*** SUPPLIED RECORDS Section Begins ***

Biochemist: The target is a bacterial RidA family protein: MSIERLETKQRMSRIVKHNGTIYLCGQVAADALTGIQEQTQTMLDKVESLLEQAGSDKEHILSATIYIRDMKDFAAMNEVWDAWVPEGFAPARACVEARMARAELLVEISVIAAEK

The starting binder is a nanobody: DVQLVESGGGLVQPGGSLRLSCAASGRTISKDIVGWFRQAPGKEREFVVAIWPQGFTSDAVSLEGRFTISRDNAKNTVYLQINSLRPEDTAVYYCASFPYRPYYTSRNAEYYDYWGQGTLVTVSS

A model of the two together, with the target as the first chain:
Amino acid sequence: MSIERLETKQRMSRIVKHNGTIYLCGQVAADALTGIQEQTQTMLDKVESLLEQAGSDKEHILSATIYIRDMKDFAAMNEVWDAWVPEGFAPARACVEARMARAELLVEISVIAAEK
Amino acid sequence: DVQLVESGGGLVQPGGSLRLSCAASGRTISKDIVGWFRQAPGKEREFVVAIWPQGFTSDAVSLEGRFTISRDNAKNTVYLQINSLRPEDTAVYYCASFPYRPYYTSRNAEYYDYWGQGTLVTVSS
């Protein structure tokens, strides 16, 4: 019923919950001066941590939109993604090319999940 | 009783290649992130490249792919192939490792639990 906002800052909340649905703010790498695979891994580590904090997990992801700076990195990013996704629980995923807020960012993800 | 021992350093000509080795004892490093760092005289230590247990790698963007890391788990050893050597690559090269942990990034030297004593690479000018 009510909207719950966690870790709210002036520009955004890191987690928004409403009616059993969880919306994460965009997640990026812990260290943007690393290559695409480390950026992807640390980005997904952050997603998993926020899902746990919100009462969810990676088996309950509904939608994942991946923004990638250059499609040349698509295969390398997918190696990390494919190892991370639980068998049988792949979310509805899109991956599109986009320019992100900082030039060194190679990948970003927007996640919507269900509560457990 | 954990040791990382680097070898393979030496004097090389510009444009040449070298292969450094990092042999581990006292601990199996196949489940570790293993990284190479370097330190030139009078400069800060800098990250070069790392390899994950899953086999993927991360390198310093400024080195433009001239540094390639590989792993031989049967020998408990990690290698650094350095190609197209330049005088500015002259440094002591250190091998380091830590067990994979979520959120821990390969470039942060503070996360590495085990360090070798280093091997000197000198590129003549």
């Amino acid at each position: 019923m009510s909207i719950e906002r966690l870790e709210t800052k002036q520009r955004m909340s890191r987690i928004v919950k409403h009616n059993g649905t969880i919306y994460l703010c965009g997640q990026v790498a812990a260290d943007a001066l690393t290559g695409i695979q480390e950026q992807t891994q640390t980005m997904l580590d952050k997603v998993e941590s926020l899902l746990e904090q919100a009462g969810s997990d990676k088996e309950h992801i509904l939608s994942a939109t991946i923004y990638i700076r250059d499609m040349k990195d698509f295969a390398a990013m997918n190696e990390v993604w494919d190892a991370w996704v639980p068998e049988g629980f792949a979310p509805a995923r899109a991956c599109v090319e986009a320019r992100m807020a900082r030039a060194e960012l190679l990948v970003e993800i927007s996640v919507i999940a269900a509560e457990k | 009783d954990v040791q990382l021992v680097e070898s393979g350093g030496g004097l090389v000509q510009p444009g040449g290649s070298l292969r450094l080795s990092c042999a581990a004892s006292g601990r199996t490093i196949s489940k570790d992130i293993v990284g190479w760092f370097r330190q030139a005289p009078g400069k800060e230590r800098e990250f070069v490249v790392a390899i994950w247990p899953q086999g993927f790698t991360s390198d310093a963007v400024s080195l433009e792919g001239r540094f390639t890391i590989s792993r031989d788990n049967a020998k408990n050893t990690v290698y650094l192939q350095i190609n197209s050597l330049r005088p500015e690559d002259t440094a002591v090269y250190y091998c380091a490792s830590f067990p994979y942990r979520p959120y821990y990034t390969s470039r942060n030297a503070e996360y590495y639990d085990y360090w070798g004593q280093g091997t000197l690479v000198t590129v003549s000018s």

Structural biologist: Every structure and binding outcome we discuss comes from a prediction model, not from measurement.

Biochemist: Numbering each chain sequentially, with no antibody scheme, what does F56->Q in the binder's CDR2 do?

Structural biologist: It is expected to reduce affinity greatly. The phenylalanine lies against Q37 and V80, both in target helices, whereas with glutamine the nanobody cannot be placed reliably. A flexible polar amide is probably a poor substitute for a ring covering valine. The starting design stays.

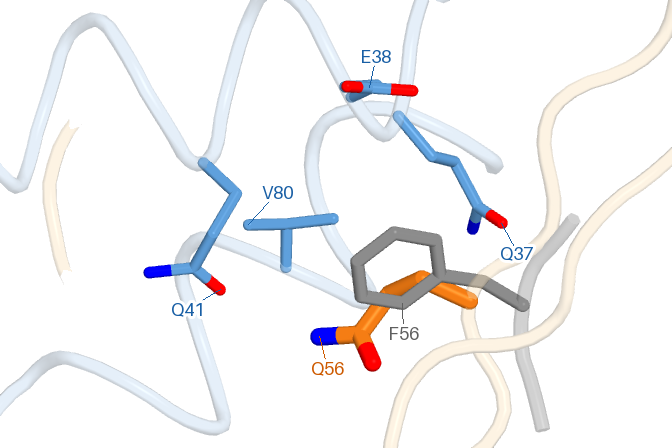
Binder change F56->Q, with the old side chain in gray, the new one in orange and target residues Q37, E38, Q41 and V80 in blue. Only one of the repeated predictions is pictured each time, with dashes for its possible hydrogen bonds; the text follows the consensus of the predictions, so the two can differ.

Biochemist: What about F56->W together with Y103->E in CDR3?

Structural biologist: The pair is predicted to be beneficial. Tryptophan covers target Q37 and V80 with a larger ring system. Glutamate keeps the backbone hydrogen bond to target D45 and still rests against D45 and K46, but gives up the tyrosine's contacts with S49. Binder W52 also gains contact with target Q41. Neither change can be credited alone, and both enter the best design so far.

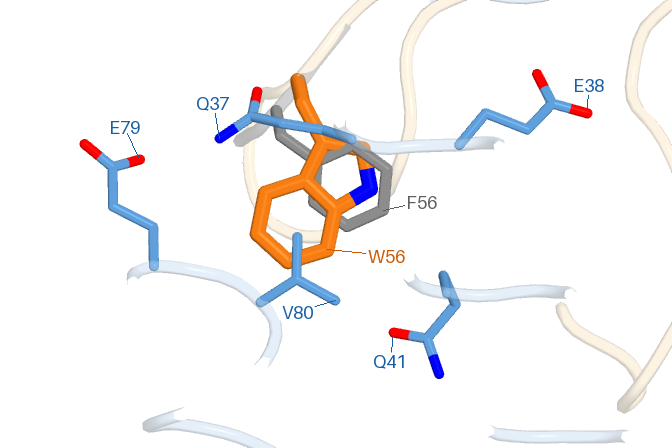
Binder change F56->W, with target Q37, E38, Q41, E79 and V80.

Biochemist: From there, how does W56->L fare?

*** SUPPLIED RECORDS Section Ends ***

• _PROBLEM DESCRIPTION_:
In the lines above, locate the string "starting". Copy every line where it occurs.

• _TASK RESULT_:
The starting binder is a nanobody: DVQLVESGGGLVQPGGSLRLSCAASGRTISKDIVGWFRQAPGKEREFVVAIWPQGFTSDAVSLEGRFTISRDNAKNTVYLQINSLRPEDTAVYYCASFPYRPYYTSRNAEYYDYWGQGTLVTVSS
Structural biologist: It is expected to reduce affinity greatly. The phenylalanine lies against Q37 and V80, both in target helices, whereas with glutamine the nanobody cannot be placed reliably. A flexible polar amide is probably a poor substitute for a ring covering valine. The starting design stays.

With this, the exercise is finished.